Should we send any notification prior this event? We were thinking of sending an email informing them regarding the imminent charge 3 days prior but we are still debating this subject. Is anyone willing to share any thoughts on this?

  • 1
    I think you'll be able to get better answers if you also share: A) roughly how much the payment is (I'll be furious if you don't remind me for charging $400, but less so for $4). B) Is it a recurring payment or one-off. C) Roughly how long you think it will take users to familiarise themselves with the system (ie, make a stay/cancel decision).
    – Izhaki
    Aug 26, 2012 at 22:49

3 Answers 3


If you want your users to love you, you would ask for their confirmation before charging.

If you want to run the type of website people learn to avoid, charge them without warning.

An OK middle ground is to warn them a couple of days before with an easy way to opt out.
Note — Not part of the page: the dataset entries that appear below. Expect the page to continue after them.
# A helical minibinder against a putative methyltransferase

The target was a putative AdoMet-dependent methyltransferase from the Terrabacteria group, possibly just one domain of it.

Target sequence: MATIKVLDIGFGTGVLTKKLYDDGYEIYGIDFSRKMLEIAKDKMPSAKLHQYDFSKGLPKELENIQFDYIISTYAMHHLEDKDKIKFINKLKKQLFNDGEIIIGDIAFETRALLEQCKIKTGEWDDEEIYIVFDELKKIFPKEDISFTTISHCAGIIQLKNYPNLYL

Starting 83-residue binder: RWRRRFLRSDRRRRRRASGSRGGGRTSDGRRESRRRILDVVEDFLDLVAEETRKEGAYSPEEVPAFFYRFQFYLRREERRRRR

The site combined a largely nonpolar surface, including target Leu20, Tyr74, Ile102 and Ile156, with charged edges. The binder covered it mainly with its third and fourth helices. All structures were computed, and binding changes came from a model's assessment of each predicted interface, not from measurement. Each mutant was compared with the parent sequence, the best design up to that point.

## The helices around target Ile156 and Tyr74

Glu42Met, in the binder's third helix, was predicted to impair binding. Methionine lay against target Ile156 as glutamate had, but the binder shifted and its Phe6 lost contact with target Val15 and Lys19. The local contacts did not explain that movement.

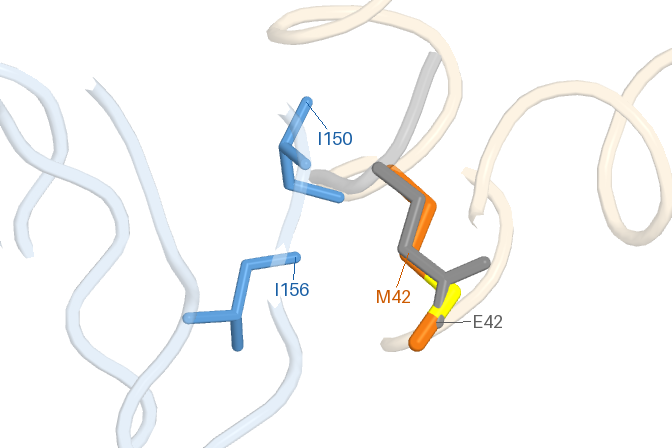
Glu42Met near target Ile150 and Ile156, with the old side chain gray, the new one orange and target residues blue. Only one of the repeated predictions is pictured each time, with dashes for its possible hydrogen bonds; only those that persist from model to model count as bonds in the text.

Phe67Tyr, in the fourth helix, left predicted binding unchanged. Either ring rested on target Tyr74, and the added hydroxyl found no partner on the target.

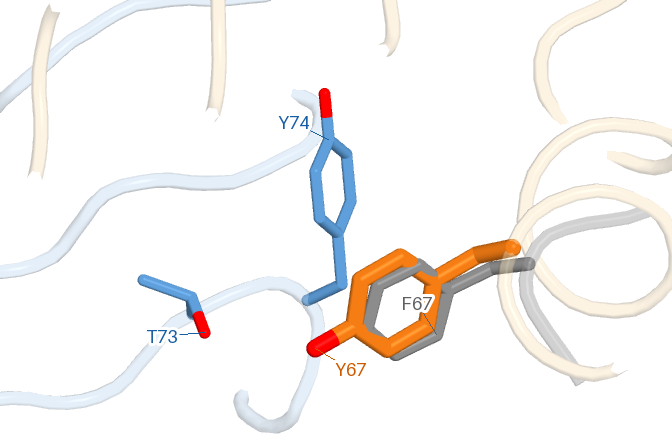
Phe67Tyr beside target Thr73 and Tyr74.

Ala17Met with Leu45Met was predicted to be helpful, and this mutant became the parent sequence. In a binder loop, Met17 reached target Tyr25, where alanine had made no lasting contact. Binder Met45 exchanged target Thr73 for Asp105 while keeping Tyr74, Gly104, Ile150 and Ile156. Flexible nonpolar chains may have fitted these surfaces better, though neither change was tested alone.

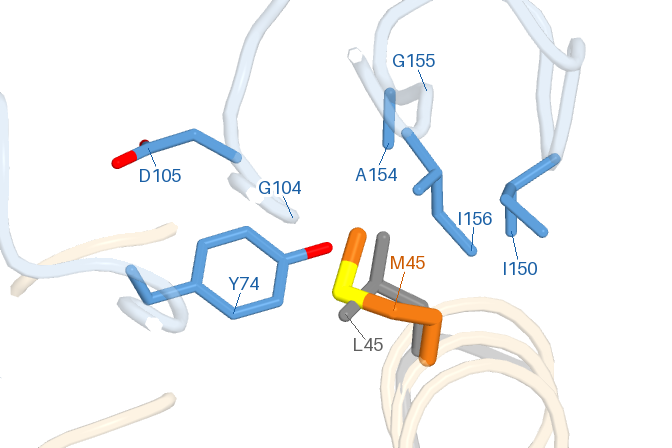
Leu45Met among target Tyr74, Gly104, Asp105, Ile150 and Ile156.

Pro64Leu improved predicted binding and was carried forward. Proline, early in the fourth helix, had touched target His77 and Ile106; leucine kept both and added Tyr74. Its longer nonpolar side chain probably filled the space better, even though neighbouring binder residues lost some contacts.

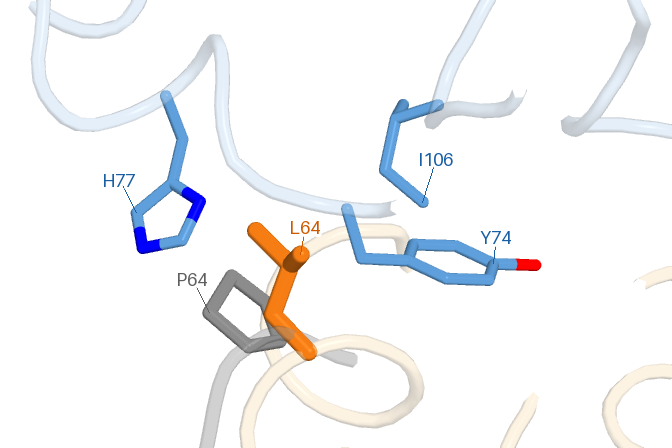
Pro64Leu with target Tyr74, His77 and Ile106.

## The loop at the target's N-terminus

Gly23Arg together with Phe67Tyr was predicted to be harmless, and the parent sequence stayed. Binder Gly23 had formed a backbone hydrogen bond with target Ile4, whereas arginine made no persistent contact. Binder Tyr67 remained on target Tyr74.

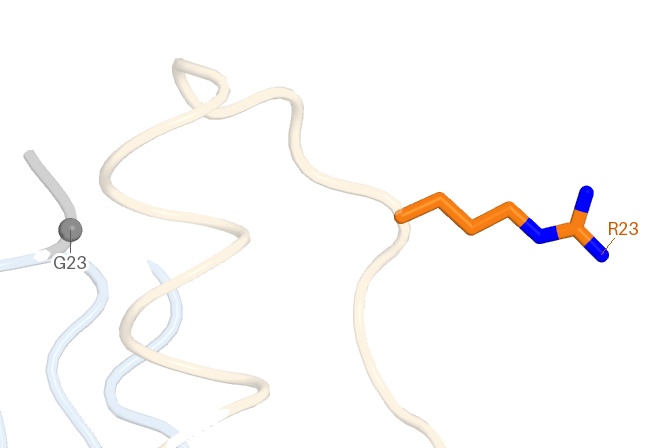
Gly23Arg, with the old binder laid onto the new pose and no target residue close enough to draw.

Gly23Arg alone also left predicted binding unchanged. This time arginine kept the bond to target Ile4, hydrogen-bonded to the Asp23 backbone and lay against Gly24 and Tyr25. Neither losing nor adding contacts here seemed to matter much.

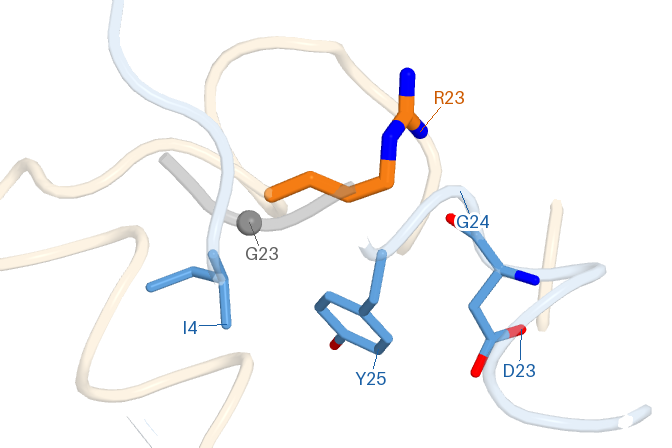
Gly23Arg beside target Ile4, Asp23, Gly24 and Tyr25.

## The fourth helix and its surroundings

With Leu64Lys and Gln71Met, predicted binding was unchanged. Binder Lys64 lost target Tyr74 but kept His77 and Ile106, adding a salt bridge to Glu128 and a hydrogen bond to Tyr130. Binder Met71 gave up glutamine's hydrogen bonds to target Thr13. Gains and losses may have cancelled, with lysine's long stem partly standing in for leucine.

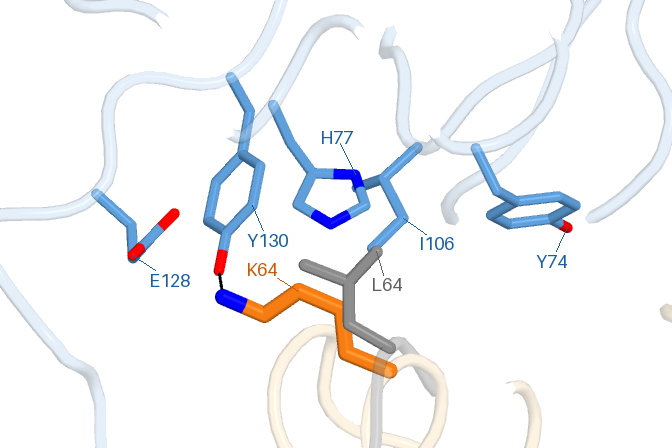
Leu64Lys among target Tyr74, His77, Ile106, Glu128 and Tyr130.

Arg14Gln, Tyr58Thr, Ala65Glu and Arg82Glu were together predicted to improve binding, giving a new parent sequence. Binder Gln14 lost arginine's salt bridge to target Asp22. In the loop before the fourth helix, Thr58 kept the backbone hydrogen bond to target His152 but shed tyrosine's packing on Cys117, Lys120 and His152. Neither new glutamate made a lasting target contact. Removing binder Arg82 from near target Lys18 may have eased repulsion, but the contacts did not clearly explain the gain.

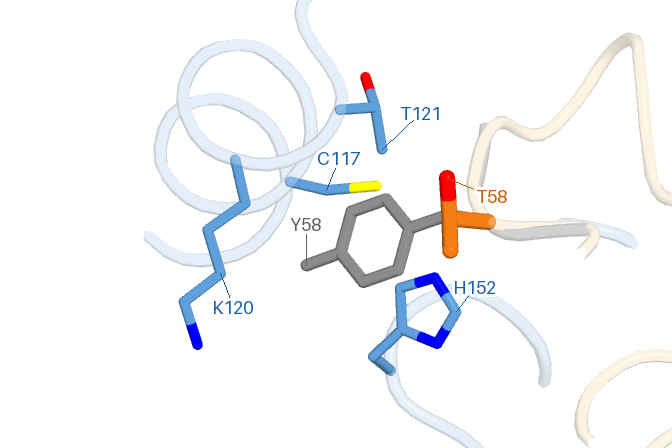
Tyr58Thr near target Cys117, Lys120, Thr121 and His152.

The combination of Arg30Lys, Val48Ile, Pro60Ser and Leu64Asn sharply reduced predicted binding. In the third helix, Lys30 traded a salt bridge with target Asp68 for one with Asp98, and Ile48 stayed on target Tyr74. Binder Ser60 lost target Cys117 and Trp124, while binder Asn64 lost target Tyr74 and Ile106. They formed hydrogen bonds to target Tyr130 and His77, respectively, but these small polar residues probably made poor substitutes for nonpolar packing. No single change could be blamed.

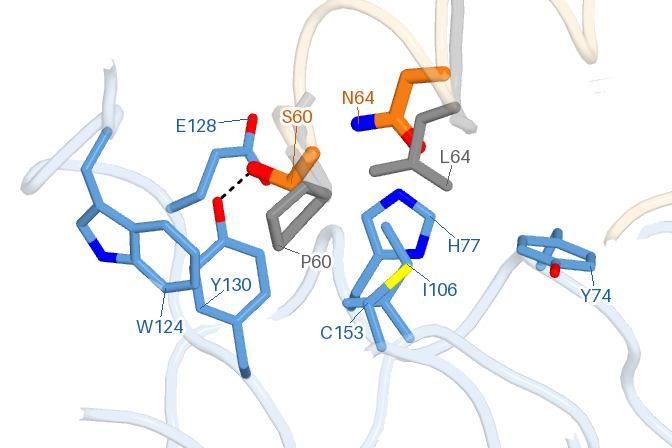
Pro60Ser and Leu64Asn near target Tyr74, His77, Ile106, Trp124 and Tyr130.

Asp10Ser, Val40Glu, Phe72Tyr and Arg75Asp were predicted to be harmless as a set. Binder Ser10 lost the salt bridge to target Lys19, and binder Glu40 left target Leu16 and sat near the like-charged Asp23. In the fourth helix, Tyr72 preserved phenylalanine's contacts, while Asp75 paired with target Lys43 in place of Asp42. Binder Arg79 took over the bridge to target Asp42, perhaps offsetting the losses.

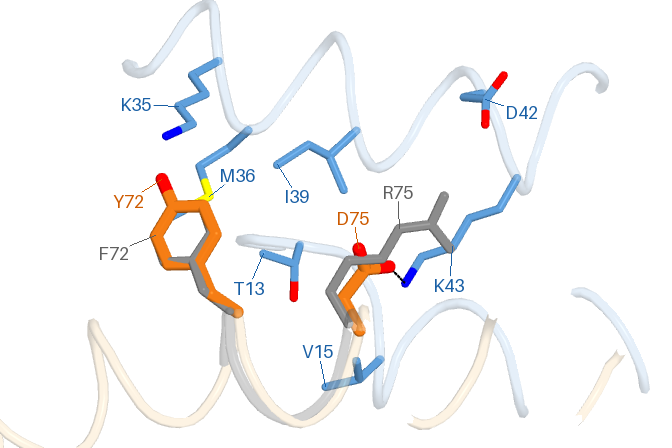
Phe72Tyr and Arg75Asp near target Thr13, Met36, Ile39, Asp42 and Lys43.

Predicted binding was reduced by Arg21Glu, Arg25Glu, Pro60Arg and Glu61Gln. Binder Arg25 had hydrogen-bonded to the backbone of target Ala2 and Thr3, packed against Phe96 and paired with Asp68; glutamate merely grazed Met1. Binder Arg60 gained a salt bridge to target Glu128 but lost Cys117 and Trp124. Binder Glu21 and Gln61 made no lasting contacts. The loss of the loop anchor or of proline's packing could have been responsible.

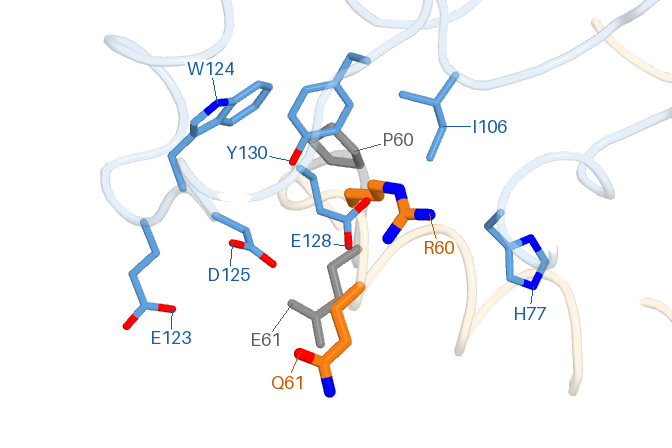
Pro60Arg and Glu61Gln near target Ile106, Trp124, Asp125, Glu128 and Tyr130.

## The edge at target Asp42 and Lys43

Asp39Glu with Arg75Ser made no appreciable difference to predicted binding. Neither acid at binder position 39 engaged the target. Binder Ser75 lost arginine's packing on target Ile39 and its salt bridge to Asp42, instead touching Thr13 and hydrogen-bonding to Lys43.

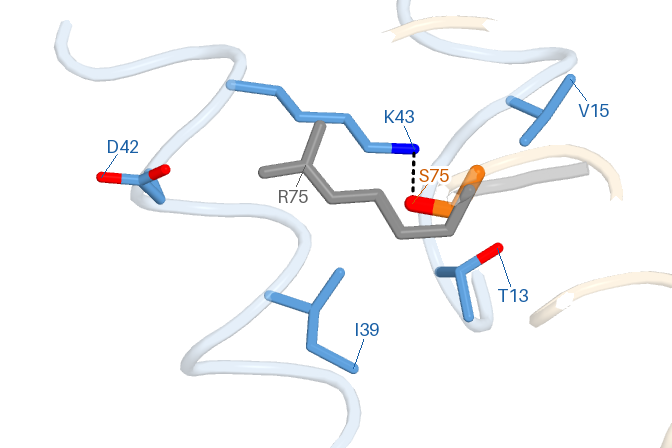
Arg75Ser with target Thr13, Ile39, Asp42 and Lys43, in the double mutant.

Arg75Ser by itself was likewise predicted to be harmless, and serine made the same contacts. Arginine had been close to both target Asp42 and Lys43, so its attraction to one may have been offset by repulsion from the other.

Have a read of http://wiki.darkpatterns.org/Home

  • See also Opt in vs Opt out many people never bother to opt out, which makes this a very strong persuasive technique (for better or worse) hence it's use in many (dark) patterns
    – Ben Brocka
    Aug 27, 2012 at 14:22

email informing them regarding the imminent charge 3 days prior

This does not sound like a good idea to me from the user point of view. This is effectively reducing the trial period by the amount of advance notice of "imminent charge" (7 days - 3 days?).

If the trial period is seven days, you'd be expected to notify anytime after the trial period and obtain confirmation before applying the charges.

Also, I do not see why there should be a policy difference (@Izhaki) depending on the amount of charge. How much is too much? What are the criteria to decide the limit? The one who pays knows the pain. :)


Why not make it an option during signup for trial?

Since the trial is paid already, you have already ruled out the "unwashed masses", conversion rate from trial to full should be significant.

If the service is non-essential - ("I want to see if it fits mylife and is worth $X/month"), automatic conversion is common, but makes many avoid the trial.

If the service is essential (e.g. stores slides for my oh so important presentation), automatic termination may result in an ex-customer looking back in anger.

Now it's all up to you how big you make this, and whether it defaults to "ON".